Frequently, cognitive therapy is combined with behavior therapy as part of traditional CBT interventions. Cognitive therapy approaches focus on the core schemas related to feared situations, memories, or experiences. These core schemas result from the difficult situations that a person encounters and give rise to problematic behaviors and difficult emotional experiences. As discussed in the previous chapter, cognitive therapy seeks to challenge negative automatic thoughts and replace dysfunctional core schema with more accurate beliefs. By replacing these dysfunctional schemas with more accurate thinking patterns, the client will ultimately feel better and behave more effectively.

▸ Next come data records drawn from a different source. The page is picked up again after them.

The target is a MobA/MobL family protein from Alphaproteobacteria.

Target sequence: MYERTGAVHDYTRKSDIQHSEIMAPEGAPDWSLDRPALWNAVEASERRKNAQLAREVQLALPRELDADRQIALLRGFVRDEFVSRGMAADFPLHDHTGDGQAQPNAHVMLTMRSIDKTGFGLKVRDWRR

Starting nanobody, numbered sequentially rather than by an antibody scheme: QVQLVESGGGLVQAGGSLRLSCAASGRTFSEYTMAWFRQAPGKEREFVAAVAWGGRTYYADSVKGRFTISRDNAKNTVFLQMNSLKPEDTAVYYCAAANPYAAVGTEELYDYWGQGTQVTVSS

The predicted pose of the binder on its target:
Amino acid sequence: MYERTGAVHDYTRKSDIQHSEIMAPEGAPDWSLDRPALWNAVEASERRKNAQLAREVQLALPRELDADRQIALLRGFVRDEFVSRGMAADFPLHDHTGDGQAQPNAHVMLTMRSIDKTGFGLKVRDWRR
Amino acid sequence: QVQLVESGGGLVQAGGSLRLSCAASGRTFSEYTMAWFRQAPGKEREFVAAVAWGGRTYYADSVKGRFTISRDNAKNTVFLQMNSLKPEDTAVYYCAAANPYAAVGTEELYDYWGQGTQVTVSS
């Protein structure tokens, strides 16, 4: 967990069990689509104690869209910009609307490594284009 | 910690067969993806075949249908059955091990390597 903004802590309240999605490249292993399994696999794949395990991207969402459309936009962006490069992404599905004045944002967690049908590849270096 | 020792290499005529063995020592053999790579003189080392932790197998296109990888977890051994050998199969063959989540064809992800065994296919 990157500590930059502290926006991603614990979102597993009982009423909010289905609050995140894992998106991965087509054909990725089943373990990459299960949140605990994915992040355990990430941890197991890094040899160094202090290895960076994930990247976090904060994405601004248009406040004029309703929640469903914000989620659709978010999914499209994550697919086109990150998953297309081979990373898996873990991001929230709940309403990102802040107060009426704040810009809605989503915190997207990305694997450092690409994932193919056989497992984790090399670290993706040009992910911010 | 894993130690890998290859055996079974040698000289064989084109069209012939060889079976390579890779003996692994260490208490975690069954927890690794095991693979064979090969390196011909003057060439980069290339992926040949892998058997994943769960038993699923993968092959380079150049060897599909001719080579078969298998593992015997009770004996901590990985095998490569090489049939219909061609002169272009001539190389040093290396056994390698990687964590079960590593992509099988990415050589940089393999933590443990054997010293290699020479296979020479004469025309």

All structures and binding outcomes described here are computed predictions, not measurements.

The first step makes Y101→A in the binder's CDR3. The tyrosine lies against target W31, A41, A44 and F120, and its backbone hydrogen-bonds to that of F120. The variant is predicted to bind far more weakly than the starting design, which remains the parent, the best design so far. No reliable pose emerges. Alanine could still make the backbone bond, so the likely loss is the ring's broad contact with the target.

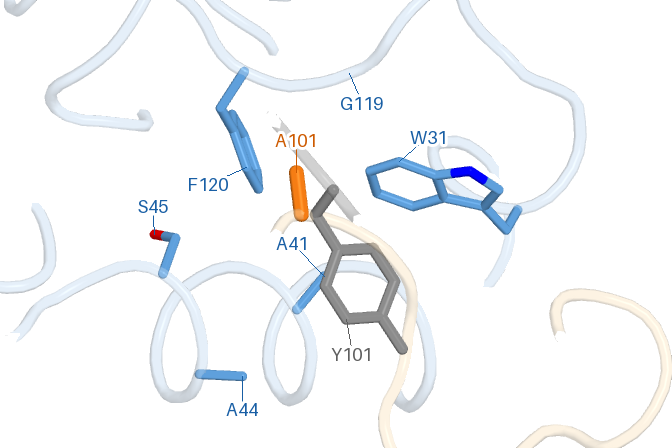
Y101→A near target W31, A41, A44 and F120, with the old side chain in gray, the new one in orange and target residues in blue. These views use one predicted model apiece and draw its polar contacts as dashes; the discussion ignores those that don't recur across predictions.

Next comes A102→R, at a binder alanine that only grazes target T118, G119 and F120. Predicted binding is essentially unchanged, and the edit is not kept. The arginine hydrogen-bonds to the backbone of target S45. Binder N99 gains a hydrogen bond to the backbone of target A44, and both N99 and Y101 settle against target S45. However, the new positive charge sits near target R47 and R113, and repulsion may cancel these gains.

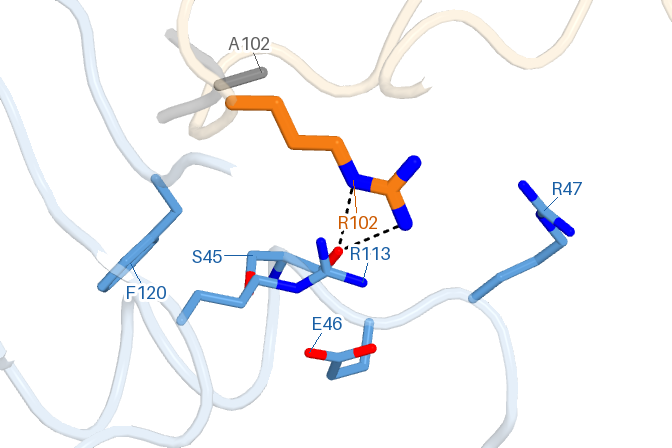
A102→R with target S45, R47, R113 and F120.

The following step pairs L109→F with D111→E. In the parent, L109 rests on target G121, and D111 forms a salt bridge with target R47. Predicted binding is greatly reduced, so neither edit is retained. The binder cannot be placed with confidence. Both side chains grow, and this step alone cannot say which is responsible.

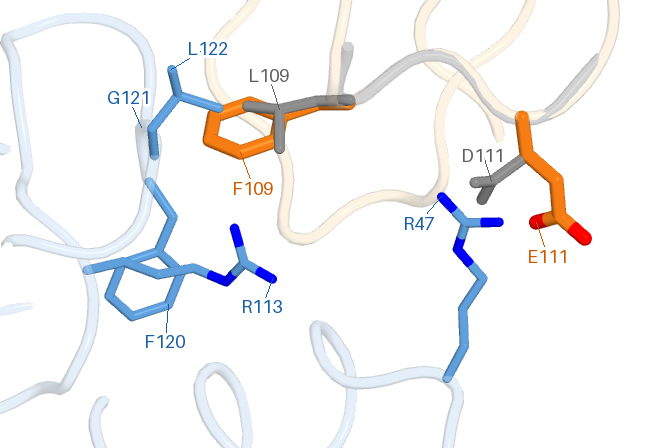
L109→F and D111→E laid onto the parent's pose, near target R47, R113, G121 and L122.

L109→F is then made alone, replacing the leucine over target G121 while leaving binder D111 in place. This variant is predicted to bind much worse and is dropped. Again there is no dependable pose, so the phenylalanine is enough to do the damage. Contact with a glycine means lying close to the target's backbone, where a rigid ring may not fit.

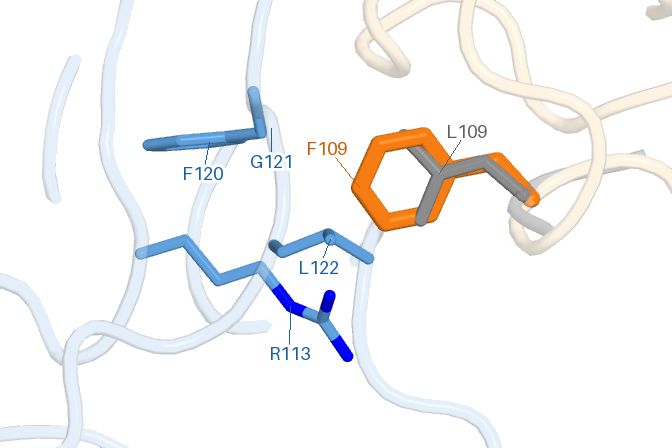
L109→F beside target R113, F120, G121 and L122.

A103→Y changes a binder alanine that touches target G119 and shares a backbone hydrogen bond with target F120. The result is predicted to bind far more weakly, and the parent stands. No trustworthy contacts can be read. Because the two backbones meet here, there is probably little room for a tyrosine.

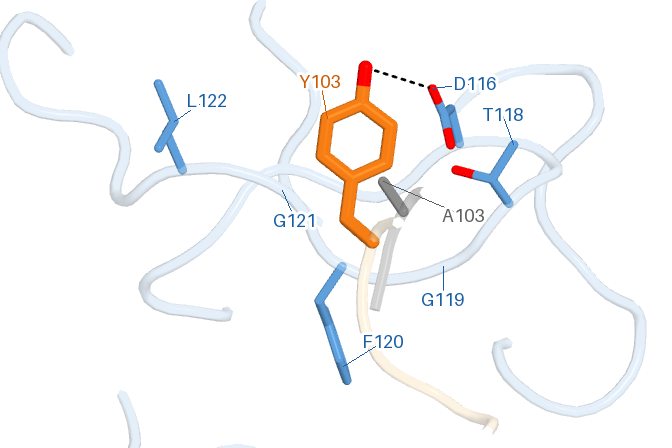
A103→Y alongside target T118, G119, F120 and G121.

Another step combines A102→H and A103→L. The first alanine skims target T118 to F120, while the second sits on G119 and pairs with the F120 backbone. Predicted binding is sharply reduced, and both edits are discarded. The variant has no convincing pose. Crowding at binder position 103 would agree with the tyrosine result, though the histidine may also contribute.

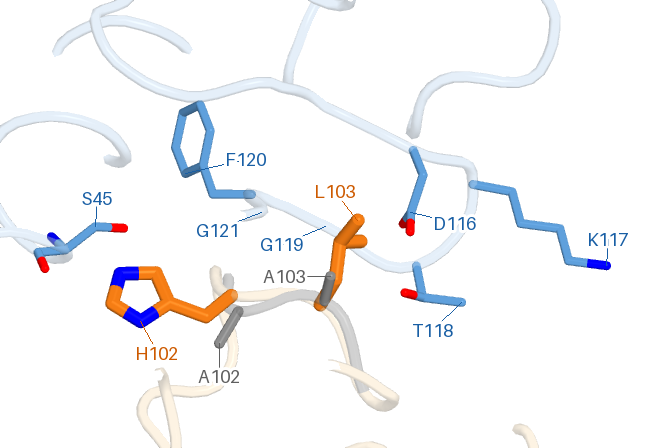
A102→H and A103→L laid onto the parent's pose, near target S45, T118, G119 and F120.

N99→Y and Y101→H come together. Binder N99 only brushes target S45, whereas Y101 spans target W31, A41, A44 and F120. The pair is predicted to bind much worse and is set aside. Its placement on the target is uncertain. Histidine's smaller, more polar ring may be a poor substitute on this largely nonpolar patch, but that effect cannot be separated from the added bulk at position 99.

Consider, as an example, a cognitive model of panic disorder. People who have had panic attacks often live in fear of having another attack. They will begin to feel some anxiety and then tell themselves that a panic attack is going to happen, that they cannot stop it, and they will be incapacitated when it occurs. In fact, when a person feels anxious and has the thought, “Oh, no, I am going to have a panic attack; this is bad,” that will actually help increase his or her physiological arousal enough so that the full panic attack happens.

A cognitive therapist will help the client learn about panic attacks from a psychological as well as physiological perspective, and then help him or her challenge those thoughts when they occur, replacing them with more accurate beliefs. This is most often coupled with exposure therapy. During the exposure process, when the client’s emotions are triggered with gradually increasing amounts of anxiety, the client is encouraged to practice thinking something like, “This is anxiety. It is uncomfortable, but I can handle this. My hands are sweating and my heart is racing, but that is a natural response to feeling this arousal. It does not mean that I will panic. But if I do, I can handle this.” The client is encouraged to practice relaxation skills, including deep breathing so that he or she is less likely to engage in a panic attack and continues with the exposure to cues the therapist identifies as triggering panic for that person.

Cognitive Therapy

The cognitive model for the other anxiety disorders is similar to that with panic and centers on changing dysfunctional core beliefs. In the case of PTSD, many CBT approaches focus on the importance of challenging newly developed dysfunctional fear schemas. These are understandable reactions, but often are very inaccurate schema and limit the person in where they are willing to go, who they can be around, and ultimately cause a great deal of suffering. For example, if a person were sexually assaulted, it would make sense if that client developed a core belief like, “the world is dangerous,” or “men (or women) are out to harm me.” Even though we can imagine where these thoughts come from, and they may temporarily help the person stay out of risky situations, ultimately they are not accurate, and they may prevent the person from engaging in life the way he or she used to be able to do.

The therapist doing CBT for PTSD will focus on helping challenge and replace those dysfunctional beliefs with more accurate ones. This would be done in the context of both exposure-based treatments to the feared thoughts or memories and learning strategies to better ensure the safety of the client. Prolonged exposure and cognitive processing therapy are both contemporary examples of CBT treatments that have excellent data for their efficacy and are on the forefront of effective interventions for trauma- and stressor-related disorders.